-- Opening Marker --

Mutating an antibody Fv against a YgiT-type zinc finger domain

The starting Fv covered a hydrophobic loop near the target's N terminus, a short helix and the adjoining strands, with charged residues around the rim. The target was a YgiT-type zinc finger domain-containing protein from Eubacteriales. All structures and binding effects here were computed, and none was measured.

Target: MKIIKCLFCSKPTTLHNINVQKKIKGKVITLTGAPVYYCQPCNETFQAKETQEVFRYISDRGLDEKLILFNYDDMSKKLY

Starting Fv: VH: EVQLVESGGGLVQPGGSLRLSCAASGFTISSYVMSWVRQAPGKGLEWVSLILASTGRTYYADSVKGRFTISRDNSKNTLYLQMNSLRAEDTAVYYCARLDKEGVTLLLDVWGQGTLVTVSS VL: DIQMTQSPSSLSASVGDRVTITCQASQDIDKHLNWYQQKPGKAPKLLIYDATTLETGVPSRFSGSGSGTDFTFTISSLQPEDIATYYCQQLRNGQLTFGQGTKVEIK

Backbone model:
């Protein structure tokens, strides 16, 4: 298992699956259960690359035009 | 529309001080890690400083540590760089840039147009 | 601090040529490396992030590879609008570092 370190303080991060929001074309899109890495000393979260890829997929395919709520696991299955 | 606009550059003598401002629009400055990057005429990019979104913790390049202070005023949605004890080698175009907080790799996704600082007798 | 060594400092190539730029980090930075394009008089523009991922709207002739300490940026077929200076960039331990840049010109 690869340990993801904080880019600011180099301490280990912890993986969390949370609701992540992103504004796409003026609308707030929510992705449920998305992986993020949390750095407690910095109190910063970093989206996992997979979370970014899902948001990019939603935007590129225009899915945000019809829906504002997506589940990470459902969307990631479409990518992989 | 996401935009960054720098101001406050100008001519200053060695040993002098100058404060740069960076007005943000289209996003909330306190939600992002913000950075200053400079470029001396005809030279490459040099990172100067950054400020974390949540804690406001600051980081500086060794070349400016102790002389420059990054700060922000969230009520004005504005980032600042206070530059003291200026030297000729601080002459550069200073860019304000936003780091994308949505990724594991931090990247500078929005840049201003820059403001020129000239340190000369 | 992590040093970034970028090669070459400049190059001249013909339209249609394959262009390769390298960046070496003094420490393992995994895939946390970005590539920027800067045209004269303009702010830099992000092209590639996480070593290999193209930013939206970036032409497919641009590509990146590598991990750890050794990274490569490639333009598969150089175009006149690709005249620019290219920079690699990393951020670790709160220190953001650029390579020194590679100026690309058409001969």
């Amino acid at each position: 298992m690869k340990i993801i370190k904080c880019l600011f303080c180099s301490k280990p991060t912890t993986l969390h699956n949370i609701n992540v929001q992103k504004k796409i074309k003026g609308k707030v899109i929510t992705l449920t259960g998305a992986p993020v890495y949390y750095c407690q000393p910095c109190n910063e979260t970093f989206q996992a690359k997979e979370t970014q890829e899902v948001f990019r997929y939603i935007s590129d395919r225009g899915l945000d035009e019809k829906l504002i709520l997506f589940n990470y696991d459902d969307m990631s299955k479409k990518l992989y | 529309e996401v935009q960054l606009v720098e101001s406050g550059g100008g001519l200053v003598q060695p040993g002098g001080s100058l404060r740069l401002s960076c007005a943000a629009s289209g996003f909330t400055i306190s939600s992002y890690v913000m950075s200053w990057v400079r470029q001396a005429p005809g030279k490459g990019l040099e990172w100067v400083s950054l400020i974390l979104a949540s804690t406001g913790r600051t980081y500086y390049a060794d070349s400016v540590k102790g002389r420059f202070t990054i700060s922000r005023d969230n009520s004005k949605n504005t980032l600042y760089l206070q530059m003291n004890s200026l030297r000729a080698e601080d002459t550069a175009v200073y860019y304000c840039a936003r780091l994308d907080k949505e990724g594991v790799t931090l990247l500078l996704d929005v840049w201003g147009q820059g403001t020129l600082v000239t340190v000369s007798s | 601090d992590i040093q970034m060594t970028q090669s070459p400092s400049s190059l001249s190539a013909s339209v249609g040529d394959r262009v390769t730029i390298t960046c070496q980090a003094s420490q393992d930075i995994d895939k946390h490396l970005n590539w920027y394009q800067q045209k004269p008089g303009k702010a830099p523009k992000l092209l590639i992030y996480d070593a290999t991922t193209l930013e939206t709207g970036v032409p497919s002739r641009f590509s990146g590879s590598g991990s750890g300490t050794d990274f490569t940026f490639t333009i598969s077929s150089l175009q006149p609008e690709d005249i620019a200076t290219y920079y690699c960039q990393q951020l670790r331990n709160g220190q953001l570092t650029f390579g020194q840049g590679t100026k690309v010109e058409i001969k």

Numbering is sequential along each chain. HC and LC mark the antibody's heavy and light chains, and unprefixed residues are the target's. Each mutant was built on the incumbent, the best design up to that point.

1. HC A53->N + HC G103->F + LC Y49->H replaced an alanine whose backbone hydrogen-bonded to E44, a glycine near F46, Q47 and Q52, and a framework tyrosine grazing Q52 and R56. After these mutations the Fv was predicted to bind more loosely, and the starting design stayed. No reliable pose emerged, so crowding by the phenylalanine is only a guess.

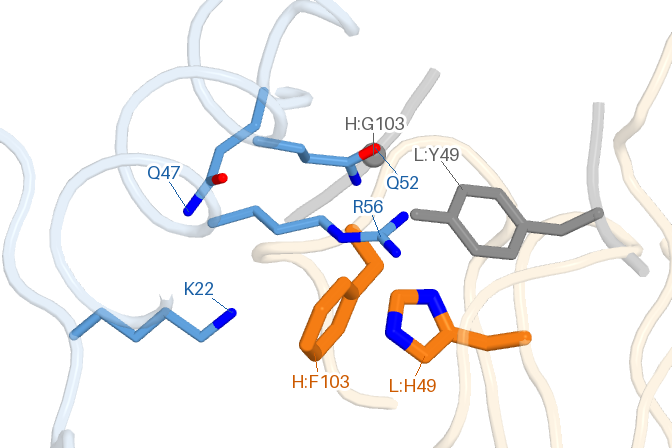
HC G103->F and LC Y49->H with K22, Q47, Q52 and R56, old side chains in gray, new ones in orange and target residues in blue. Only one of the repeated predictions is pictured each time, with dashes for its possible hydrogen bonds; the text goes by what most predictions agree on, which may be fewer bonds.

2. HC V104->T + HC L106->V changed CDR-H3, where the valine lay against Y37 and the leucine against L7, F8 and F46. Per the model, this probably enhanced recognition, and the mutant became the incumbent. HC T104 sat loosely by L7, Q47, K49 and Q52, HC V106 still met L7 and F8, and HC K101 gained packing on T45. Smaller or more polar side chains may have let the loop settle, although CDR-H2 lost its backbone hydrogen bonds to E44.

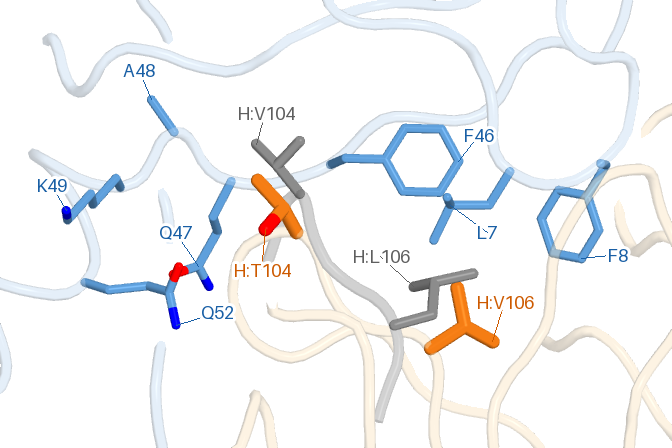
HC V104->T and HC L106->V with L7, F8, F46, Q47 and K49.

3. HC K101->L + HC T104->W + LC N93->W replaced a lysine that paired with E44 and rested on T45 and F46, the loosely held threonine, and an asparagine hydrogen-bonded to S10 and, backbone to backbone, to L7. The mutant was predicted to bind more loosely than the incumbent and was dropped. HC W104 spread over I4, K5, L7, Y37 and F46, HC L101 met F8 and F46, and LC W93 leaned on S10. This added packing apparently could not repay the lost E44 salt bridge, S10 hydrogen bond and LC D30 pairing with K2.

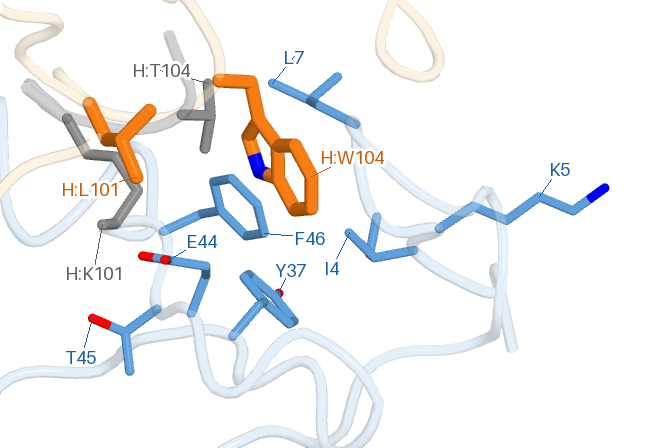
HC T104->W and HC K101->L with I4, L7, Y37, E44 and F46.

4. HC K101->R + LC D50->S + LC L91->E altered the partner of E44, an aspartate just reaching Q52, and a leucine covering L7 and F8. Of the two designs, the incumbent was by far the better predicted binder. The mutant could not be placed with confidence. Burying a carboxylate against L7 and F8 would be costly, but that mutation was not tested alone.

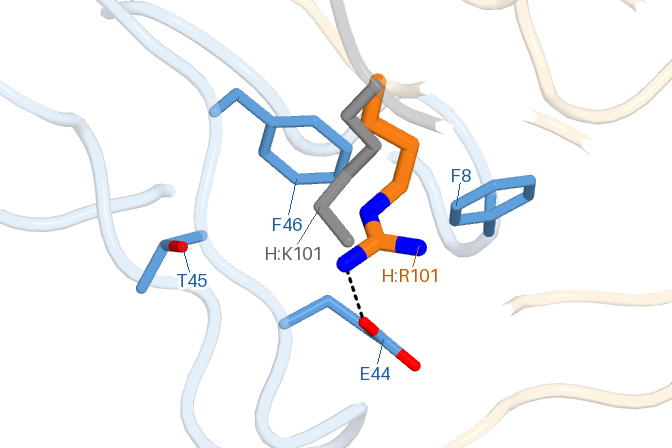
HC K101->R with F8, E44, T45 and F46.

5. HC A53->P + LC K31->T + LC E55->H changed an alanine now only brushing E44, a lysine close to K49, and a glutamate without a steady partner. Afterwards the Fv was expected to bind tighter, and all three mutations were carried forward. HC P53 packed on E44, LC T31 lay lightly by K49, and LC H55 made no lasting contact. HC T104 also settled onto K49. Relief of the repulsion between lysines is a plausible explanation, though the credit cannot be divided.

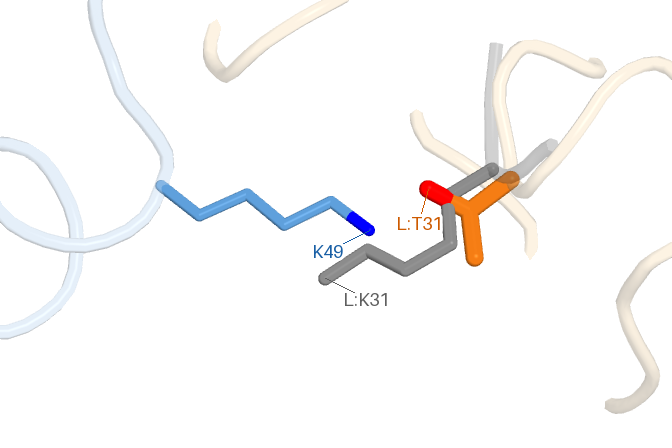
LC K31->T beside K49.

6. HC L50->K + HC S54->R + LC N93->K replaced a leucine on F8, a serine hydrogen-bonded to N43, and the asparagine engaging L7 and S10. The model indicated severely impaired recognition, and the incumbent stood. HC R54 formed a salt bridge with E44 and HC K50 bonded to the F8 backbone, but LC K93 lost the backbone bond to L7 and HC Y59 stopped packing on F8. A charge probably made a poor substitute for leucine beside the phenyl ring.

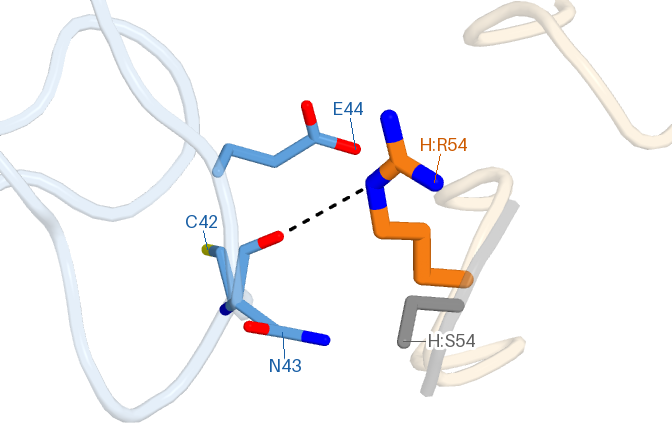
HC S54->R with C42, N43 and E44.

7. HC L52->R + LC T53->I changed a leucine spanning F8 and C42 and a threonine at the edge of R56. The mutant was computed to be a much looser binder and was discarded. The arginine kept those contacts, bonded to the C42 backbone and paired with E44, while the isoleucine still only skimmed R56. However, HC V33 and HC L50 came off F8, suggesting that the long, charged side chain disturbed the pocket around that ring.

-- Closing Marker --

- Work to be completed
Starting at the line above that holds "3. HC K101->L", return each line up to and including the one that holds "LC K31->T beside K49.", exactly as written, minus any pictures.

- Expected answer
3. HC K101->L + HC T104->W + LC N93->W replaced a lysine that paired with E44 and rested on T45 and F46, the loosely held threonine, and an asparagine hydrogen-bonded to S10 and, backbone to backbone, to L7. The mutant was predicted to bind more loosely than the incumbent and was dropped. HC W104 spread over I4, K5, L7, Y37 and F46, HC L101 met F8 and F46, and LC W93 leaned on S10. This added packing apparently could not repay the lost E44 salt bridge, S10 hydrogen bond and LC D30 pairing with K2.

HC T104->W and HC K101->L with I4, L7, Y37, E44 and F46.

4. HC K101->R + LC D50->S + LC L91->E altered the partner of E44, an aspartate just reaching Q52, and a leucine covering L7 and F8. Of the two designs, the incumbent was by far the better predicted binder. The mutant could not be placed with confidence. Burying a carboxylate against L7 and F8 would be costly, but that mutation was not tested alone.

HC K101->R with F8, E44, T45 and F46.

5. HC A53->P + LC K31->T + LC E55->H changed an alanine now only brushing E44, a lysine close to K49, and a glutamate without a steady partner. Afterwards the Fv was expected to bind tighter, and all three mutations were carried forward. HC P53 packed on E44, LC T31 lay lightly by K49, and LC H55 made no lasting contact. HC T104 also settled onto K49. Relief of the repulsion between lysines is a plausible explanation, though the credit cannot be divided.

LC K31->T beside K49.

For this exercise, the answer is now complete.